I'll never forget the day Mrs. Margolis stepped outside in her robelike housecoat. It was easily the most erotic experience of my life. Just thinking about what lay beneath that housecoat (specifically, a body that had squeezed out eleven children) still makes my payos stand on end.
By the way, like the Hasidim, I also deny that I am part of this so-called "squad of enforcers:"
But Hasidim interviewed said squads of enforcers did exist in wildcat form.
Though I do think Modesty Squad would be a good name for one of those '80s-style ska/hardcore bands. They could open for Operation Sandbag. I'd imagine more people would go see that show than will watch the Tour de France this year. Really, given all the controversy I'm surprised the organizers haven't just given up at this point. It's clear from the promotional materials that they're just phoning it in anyway:
Sadly they've been forced to resort to stock photography since there's not a single Tour de France rider who hasn't been implicated in a drug scandal.
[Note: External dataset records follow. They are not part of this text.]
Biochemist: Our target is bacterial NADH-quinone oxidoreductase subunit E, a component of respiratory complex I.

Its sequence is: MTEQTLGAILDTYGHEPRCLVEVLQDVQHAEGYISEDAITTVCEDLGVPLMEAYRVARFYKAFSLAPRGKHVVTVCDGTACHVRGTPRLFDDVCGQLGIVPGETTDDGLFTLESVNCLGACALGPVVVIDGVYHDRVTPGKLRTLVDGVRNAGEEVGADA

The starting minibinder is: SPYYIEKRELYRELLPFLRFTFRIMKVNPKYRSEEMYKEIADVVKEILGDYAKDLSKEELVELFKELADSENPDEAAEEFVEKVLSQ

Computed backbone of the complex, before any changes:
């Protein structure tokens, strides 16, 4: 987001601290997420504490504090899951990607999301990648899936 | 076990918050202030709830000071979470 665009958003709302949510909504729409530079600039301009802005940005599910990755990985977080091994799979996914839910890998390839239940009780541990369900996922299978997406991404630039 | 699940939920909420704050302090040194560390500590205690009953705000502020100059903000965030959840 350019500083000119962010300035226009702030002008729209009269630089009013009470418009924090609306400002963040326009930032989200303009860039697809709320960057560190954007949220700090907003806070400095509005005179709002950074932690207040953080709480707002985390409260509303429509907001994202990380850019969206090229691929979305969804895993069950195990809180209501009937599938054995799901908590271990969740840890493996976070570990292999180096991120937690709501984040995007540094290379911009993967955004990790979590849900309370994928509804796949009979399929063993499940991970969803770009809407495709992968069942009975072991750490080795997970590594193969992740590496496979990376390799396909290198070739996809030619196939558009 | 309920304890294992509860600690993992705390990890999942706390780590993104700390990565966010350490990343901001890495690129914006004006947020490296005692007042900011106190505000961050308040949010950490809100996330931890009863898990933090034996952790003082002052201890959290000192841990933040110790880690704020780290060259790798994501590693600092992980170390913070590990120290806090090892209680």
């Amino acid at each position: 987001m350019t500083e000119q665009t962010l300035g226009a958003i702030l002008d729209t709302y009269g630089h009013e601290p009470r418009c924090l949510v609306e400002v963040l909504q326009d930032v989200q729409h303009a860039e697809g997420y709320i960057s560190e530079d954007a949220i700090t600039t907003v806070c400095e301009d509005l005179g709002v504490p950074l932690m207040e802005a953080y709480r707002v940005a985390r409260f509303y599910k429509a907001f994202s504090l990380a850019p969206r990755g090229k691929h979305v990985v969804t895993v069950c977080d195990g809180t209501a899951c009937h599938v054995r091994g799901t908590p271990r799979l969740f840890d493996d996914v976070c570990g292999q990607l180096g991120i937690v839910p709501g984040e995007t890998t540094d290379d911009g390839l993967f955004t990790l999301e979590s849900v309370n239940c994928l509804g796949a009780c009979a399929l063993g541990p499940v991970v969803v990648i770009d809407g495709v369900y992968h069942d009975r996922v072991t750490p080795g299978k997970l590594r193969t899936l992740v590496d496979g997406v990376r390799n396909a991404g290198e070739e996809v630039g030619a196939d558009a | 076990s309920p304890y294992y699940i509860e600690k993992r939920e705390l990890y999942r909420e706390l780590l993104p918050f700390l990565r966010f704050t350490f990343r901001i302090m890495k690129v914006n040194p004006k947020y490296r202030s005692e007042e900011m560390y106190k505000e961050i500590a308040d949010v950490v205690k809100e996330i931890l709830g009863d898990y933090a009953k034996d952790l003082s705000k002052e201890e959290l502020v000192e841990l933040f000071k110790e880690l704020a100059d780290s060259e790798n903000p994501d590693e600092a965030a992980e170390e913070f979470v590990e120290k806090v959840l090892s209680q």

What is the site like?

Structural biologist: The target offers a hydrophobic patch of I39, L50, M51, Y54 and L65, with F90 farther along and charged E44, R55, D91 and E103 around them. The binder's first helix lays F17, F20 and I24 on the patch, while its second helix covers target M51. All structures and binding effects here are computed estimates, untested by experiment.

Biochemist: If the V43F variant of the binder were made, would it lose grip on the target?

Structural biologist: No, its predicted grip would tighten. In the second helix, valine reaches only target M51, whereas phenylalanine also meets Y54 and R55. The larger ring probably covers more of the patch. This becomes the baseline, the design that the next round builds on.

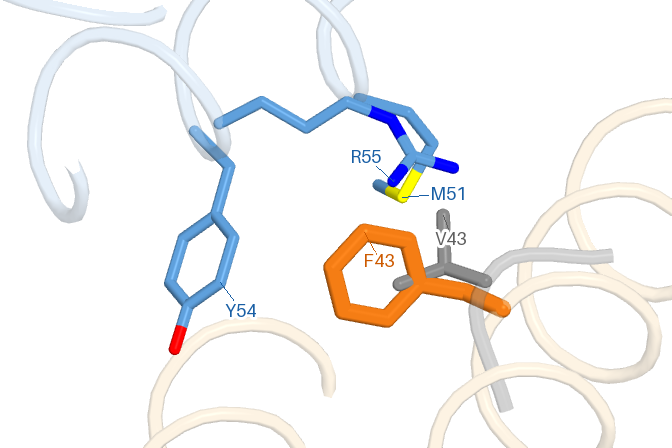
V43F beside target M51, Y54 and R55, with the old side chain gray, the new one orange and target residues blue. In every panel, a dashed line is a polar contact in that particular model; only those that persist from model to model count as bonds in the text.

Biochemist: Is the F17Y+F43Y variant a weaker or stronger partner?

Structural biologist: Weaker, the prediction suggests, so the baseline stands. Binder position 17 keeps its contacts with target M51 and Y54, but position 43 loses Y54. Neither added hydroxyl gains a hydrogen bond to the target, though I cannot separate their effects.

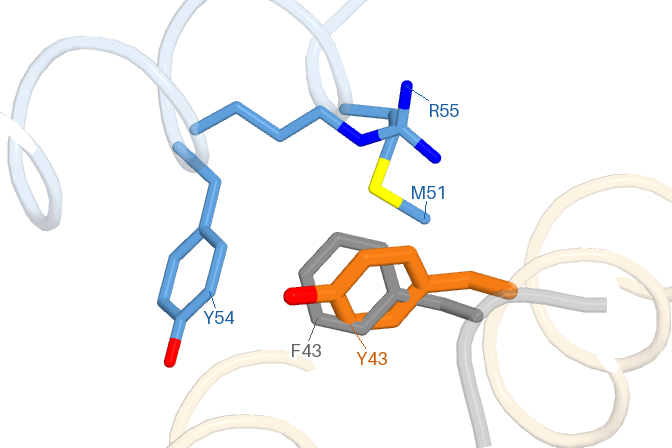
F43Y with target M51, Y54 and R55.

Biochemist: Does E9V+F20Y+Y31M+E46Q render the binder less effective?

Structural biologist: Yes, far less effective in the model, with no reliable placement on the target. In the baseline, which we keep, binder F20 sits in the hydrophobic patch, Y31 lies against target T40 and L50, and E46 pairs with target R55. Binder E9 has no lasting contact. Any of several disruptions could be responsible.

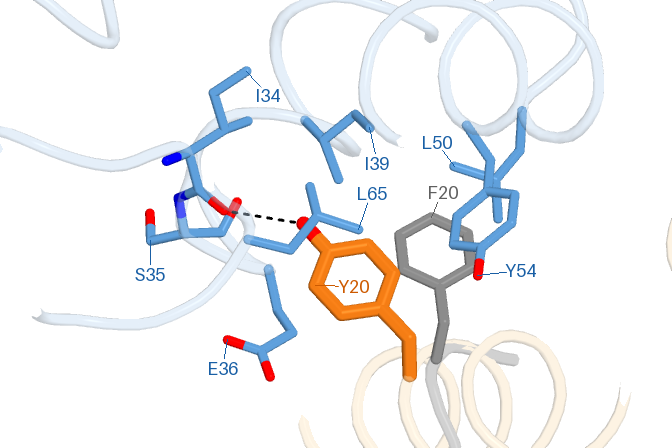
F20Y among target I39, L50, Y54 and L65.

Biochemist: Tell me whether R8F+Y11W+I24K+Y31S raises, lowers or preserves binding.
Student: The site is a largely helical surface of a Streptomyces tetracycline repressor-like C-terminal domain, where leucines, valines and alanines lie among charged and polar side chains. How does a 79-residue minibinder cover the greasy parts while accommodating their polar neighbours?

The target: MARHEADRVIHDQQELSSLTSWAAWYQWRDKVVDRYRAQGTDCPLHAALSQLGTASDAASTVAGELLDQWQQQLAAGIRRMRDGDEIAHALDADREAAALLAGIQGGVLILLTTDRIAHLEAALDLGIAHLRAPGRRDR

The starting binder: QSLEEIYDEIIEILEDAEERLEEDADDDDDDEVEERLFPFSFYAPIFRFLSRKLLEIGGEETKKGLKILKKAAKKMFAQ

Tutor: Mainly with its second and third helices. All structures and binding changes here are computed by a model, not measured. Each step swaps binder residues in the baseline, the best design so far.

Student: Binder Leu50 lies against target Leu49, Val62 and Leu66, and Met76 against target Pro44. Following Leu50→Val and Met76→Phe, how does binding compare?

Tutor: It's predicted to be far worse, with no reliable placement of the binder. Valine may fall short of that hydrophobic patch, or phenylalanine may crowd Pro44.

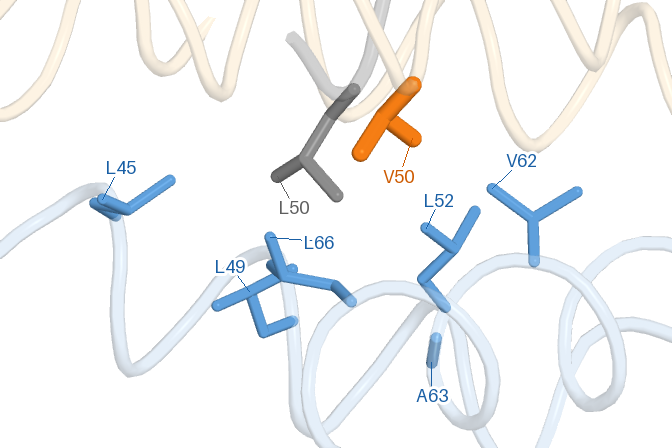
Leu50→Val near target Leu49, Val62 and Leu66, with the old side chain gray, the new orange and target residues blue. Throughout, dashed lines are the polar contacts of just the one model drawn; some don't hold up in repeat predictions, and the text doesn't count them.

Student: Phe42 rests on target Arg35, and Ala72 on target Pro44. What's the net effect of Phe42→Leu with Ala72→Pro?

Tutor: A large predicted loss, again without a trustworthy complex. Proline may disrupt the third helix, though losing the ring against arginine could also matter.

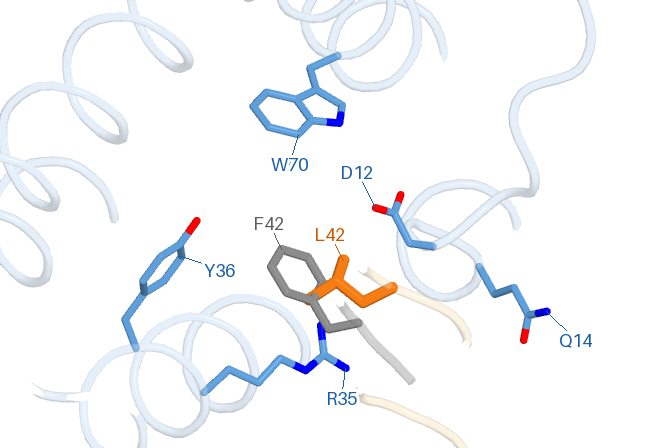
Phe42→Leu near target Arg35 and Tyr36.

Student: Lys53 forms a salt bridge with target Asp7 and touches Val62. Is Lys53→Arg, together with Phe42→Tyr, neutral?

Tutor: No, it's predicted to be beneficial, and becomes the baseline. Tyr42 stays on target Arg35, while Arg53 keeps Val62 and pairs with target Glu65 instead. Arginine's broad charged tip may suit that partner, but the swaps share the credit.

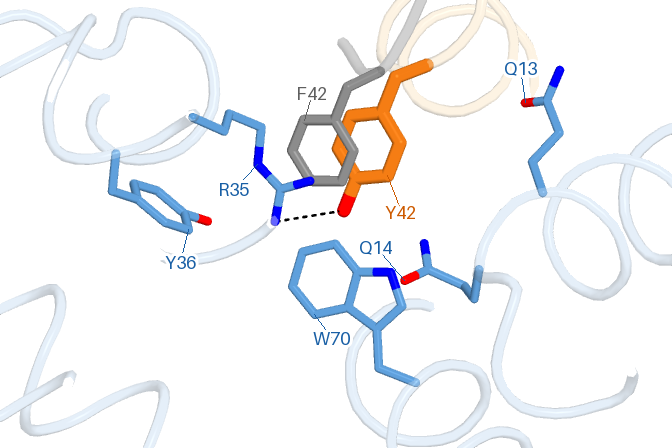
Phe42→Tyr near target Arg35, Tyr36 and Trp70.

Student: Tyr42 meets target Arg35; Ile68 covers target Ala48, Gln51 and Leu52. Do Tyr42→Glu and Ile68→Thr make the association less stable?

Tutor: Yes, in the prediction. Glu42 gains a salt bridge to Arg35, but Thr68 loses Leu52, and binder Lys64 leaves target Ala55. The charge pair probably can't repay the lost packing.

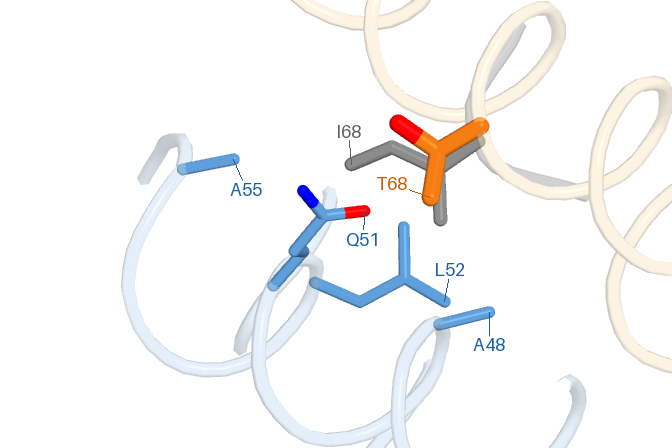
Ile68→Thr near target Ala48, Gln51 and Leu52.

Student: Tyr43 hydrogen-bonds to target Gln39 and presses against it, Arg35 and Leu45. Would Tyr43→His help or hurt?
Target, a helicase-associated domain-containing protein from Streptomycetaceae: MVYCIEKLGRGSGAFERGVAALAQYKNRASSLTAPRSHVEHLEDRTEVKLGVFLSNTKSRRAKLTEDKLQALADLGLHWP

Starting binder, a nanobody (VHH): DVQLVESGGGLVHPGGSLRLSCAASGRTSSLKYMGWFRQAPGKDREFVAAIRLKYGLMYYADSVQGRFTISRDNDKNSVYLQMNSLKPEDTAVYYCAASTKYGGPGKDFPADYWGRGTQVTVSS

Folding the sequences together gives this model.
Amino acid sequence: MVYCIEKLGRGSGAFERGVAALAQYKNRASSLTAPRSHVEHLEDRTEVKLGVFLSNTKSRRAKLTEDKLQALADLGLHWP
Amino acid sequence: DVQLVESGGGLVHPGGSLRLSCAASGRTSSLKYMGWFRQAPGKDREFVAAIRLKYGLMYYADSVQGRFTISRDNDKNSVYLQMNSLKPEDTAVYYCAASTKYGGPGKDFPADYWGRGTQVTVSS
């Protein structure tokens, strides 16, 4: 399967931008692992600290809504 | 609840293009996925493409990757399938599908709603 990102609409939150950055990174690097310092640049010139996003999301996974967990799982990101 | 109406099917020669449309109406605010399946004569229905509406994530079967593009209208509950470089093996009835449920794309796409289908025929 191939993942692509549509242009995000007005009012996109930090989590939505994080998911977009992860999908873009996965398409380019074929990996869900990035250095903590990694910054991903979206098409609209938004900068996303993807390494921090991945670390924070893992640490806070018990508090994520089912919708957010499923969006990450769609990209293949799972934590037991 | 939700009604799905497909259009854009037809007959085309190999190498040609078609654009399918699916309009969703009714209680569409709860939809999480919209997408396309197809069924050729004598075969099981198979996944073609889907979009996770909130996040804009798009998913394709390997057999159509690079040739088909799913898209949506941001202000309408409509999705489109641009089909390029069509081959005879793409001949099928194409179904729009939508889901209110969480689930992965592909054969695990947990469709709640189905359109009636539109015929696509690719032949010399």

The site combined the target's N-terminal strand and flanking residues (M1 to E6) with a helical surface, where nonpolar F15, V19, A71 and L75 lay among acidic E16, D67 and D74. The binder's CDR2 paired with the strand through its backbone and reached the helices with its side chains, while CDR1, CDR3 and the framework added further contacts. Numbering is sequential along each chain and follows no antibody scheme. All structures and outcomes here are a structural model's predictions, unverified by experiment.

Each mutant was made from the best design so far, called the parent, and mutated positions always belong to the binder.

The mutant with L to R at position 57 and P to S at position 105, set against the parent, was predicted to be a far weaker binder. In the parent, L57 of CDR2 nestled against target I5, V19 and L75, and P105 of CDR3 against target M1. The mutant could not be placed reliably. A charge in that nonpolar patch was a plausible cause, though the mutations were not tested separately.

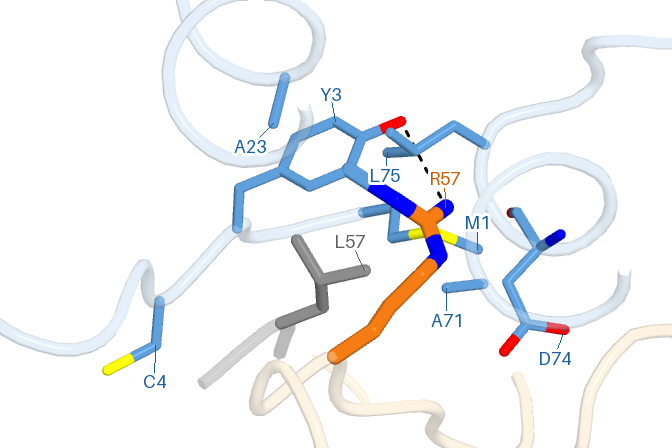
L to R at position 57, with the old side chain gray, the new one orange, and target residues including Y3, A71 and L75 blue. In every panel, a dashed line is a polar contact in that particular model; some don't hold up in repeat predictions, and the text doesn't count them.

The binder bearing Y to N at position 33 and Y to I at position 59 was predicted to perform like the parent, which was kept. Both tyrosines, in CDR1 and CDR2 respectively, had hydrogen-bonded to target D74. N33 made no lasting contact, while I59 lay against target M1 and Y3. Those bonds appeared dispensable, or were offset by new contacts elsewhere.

Lastly, yesterday I was also talking about the apocalypse, and I'm pleased to report I recently received a promotional email from a company that's already betting we're going to revert to the barter system:
I’m thrilled to be letting you know we're actually launching TIMEREPUBLIK, the first online, non-monetary based community where people exchange services, each offering his or her own skills in exchange for time you can use to get something else done.
Before the Internet, that was called "family and friends."